Lors de sa séance des 21, 22 et 23 février derniers, notre commission a poursuivi la discussion par article de ce projet. Elle propose, à l'unanimité, que le Conseil fédéral institue une Commission fédérale pour la qualité, au sein de laquelle siégeront les représentants des cantons, des fournisseurs de prestations, des assureurs, des assurés ainsi que d'autres professionnels de la santé. Cette commission aura pour tâche de réaliser les objectifs du gouvernement en matière de développement de la qualité; elle devra conseiller les autorités, les fournisseurs de prestations et les assureurs. Elle pourra aussi charger des tiers de développer des indicateurs de qualité.
S'agissant du financement, notre commission propose par 15 voix contre 8 et 1 abstention que les coûts soient pris en charge à parts égales par la Confédération et par les cantons.
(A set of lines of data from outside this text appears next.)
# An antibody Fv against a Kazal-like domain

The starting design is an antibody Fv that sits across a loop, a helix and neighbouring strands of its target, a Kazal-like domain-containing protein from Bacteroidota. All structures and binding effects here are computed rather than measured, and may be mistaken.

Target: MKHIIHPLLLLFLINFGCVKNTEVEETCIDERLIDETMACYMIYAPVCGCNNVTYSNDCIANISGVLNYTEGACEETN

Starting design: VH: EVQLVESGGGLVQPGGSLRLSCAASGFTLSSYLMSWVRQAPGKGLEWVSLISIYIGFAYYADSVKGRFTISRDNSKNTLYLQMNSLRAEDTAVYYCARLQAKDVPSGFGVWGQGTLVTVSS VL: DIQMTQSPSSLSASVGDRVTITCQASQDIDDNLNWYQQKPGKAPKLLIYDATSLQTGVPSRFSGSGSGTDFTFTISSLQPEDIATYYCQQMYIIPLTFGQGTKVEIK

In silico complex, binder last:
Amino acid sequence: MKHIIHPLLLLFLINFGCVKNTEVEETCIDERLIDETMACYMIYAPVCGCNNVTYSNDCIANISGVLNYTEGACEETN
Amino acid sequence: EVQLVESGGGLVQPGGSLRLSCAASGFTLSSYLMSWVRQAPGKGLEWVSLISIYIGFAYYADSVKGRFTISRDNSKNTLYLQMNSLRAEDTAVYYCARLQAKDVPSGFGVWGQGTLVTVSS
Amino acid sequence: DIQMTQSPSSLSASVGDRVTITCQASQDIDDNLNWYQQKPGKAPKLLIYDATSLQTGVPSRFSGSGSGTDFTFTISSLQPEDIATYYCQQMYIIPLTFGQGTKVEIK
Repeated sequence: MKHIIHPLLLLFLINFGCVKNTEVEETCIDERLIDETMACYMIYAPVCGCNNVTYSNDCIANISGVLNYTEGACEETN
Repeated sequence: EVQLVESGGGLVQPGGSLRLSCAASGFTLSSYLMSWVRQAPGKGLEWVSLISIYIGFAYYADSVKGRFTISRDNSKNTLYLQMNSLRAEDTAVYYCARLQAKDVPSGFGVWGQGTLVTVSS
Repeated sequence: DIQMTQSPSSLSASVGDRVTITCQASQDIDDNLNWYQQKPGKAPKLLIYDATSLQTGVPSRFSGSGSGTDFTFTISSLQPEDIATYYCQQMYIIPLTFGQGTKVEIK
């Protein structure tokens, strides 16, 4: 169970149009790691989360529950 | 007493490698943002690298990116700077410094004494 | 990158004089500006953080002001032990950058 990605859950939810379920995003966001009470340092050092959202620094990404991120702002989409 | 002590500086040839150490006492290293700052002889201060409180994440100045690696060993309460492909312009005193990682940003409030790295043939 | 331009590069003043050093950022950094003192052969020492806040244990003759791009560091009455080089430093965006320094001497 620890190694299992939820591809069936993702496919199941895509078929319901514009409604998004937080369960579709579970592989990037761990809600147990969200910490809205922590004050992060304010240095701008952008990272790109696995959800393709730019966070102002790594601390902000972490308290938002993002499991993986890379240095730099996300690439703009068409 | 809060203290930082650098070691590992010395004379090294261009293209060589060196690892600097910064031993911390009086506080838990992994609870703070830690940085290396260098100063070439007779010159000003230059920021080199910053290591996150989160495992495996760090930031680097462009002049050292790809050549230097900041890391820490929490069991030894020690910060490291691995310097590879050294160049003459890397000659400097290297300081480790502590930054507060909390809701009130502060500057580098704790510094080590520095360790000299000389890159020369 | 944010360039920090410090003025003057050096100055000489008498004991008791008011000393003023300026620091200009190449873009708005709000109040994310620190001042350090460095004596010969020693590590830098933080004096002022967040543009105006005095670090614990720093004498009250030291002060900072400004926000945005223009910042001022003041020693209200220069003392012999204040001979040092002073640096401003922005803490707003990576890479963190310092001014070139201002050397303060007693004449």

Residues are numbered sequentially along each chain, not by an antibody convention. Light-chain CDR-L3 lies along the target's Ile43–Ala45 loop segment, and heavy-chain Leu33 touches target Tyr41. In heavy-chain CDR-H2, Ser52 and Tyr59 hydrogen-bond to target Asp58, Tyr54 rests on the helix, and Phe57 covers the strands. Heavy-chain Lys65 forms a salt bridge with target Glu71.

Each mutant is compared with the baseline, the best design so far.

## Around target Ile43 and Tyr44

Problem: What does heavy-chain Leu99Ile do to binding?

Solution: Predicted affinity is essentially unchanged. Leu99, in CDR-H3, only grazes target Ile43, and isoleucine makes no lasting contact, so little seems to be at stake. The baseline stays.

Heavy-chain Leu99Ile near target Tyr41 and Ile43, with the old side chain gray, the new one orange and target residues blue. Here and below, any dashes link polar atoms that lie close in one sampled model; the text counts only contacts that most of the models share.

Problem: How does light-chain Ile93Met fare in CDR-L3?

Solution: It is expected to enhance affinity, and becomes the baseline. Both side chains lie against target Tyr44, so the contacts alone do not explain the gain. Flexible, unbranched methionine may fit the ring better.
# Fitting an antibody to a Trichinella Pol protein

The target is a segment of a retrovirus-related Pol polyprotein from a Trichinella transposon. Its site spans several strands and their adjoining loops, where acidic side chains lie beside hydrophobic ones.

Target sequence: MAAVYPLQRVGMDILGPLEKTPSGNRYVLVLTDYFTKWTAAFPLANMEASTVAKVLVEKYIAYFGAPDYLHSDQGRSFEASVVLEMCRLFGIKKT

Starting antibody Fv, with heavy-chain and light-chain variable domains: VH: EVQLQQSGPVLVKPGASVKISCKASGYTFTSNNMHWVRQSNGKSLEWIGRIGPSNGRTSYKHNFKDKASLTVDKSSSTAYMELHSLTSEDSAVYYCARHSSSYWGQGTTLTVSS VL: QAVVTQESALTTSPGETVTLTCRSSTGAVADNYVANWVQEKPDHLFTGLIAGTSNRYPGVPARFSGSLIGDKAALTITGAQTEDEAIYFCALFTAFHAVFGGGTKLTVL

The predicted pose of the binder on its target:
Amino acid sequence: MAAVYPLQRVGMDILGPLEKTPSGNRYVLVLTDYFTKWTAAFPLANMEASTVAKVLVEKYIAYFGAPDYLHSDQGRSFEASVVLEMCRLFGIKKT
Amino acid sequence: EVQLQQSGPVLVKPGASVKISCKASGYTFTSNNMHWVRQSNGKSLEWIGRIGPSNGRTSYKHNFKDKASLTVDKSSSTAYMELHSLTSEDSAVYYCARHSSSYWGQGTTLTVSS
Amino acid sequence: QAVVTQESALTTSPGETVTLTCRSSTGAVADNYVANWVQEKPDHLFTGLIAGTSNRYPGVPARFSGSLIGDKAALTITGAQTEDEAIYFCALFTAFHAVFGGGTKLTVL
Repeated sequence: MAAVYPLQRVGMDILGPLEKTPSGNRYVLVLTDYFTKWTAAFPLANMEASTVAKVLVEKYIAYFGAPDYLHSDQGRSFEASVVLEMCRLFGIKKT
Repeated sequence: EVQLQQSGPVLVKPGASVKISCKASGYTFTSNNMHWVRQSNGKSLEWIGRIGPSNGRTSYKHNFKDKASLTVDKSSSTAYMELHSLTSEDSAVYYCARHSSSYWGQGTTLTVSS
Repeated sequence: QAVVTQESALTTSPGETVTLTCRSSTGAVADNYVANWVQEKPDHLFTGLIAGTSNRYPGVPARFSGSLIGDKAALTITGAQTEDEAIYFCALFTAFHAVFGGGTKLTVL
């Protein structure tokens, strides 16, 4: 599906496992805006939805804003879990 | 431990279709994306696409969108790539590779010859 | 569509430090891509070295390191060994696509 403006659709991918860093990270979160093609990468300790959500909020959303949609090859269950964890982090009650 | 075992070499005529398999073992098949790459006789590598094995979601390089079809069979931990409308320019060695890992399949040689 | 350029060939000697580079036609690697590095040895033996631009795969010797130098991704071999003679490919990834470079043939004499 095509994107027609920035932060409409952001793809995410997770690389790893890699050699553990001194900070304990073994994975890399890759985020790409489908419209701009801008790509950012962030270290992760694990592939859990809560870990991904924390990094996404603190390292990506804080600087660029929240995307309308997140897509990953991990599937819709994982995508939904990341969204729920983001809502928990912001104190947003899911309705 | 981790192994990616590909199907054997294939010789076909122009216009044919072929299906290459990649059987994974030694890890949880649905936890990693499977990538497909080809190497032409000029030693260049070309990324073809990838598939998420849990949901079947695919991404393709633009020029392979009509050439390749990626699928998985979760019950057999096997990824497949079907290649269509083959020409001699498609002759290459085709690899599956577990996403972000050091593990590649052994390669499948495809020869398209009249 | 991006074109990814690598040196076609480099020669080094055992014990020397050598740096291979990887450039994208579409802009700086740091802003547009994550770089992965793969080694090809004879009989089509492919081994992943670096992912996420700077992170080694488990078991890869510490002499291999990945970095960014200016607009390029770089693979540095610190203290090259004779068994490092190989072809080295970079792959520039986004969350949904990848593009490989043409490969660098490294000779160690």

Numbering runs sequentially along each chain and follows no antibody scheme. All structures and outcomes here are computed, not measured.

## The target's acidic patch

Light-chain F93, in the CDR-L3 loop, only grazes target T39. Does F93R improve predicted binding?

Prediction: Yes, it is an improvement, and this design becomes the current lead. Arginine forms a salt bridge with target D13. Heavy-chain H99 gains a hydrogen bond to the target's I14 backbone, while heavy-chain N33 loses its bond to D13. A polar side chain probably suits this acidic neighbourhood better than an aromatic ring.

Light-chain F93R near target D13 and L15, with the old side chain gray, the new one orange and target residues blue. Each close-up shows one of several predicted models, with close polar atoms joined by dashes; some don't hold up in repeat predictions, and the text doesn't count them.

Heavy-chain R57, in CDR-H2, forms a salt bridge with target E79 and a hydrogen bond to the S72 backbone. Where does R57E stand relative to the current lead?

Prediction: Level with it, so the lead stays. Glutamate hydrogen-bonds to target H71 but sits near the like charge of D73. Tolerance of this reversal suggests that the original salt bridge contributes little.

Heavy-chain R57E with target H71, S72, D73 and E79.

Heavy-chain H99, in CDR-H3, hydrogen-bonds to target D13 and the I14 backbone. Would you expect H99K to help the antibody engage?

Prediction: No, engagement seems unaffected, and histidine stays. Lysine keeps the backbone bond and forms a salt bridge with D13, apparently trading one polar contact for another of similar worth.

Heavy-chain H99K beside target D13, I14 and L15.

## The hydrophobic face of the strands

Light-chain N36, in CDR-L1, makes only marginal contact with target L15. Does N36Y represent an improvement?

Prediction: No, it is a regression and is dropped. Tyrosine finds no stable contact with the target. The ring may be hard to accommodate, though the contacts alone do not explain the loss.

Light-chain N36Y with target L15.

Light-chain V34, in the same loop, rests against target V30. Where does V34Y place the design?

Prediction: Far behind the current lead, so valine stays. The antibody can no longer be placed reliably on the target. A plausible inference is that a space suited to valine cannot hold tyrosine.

Une minorité Humbel propose un financement à raison d'un tiers chacun par la Confédération, les cantons et les assureurs.
Notre commission est favorable à ce que les fournisseurs de prestations puissent être sanctionnés s'ils ne respectent pas les exigences d'économicité et de qualité. Elle propose, par 13 voix et 9 abstentions, que le Conseil fédéral affecte le produit des amendes et des sanctions aux mesures de qualité.
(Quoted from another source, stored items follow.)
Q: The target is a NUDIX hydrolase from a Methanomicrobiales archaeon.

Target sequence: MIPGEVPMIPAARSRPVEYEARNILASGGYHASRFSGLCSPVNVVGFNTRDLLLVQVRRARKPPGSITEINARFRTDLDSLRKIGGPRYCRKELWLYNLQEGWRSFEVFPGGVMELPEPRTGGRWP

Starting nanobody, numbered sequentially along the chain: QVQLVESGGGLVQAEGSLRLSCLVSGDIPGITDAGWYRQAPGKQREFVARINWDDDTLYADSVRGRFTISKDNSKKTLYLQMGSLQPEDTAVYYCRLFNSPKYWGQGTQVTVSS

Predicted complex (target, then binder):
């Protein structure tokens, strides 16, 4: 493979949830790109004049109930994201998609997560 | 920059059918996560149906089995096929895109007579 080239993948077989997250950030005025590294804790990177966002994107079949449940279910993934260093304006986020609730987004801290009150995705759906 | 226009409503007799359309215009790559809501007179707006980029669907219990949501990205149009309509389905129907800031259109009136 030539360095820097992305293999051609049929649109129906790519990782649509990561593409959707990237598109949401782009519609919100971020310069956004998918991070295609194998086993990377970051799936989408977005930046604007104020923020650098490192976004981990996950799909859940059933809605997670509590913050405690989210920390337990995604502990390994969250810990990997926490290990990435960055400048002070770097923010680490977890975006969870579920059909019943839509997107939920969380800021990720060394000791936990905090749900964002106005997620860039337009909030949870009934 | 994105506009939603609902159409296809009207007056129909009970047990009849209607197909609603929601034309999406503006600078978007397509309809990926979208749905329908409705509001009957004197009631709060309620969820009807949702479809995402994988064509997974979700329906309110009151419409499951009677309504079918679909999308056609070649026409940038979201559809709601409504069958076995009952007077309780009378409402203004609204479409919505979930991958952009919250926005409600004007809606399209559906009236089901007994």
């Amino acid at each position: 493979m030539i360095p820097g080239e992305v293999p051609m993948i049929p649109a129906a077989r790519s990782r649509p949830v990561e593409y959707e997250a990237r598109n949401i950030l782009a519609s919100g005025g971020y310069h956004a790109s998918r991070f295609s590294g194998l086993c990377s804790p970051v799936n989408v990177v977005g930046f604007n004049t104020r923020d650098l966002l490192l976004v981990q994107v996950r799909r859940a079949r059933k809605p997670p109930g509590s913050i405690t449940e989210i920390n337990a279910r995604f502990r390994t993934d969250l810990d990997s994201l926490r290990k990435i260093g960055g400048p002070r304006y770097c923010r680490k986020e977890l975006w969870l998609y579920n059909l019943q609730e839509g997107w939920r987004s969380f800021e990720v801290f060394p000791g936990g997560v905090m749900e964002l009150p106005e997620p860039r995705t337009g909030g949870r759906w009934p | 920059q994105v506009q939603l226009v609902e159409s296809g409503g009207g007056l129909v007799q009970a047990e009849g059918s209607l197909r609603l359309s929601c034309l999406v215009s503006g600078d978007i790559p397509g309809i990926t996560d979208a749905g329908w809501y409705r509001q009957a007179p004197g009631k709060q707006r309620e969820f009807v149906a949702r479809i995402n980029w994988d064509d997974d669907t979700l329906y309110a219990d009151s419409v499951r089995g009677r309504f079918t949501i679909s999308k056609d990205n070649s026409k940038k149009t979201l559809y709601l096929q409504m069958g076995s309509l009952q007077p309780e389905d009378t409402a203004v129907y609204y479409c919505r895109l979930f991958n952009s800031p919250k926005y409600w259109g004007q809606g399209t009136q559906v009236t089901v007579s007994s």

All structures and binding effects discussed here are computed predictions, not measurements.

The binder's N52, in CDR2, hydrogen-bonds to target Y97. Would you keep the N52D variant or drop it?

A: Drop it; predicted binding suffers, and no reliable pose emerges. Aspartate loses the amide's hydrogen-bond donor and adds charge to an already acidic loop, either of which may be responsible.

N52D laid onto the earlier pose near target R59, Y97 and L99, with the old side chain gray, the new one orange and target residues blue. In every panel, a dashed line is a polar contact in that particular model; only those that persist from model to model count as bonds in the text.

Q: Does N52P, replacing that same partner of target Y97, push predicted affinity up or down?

Lors de notre séance des 19 et 20 avril derniers, notre commission a achevé la discussion par article de ce projet et l'a adopté lors du vote sur l'ensemble, par 19 voix contre 4.
Au cours des derniers mois, notre commission a élaboré son propre modèle, en vue de renforcer la qualité dans le domaine de la santé. Afin d'avoir une lecture plus lisible, nous avons différencié les propositions du Conseil fédéral des propositions de notre commission.
Je vous invite à suivre les propositions de la majorité de notre commission, à savoir à biffer les articles 58a à 58f du projet du Conseil fédéral, et à ajouter les articles 58e à 58m proposés par la majorité de la commission, pour un renforcement du rôle joué par chaque acteur de l'assurance-qualité d'une part, pour un renforcement du partenariat tarifaire d'autre part, et enfin pour un renforcement de la qualité des indications. Je rappelle qu'une minorité Humbel propose à l'article 58l un financement à raison d'un tiers par la Confédération, un tiers par les cantons et un tiers par les assureurs, avec bien entendu un effet sur les primes pour ces derniers.
Enfin, concernant la proposition Moret, nous avons amplement discuté de la thématique en question, et la commission propose une solution différente.
Je vous invite à entrer en matière et à suivre la majorité de la commission.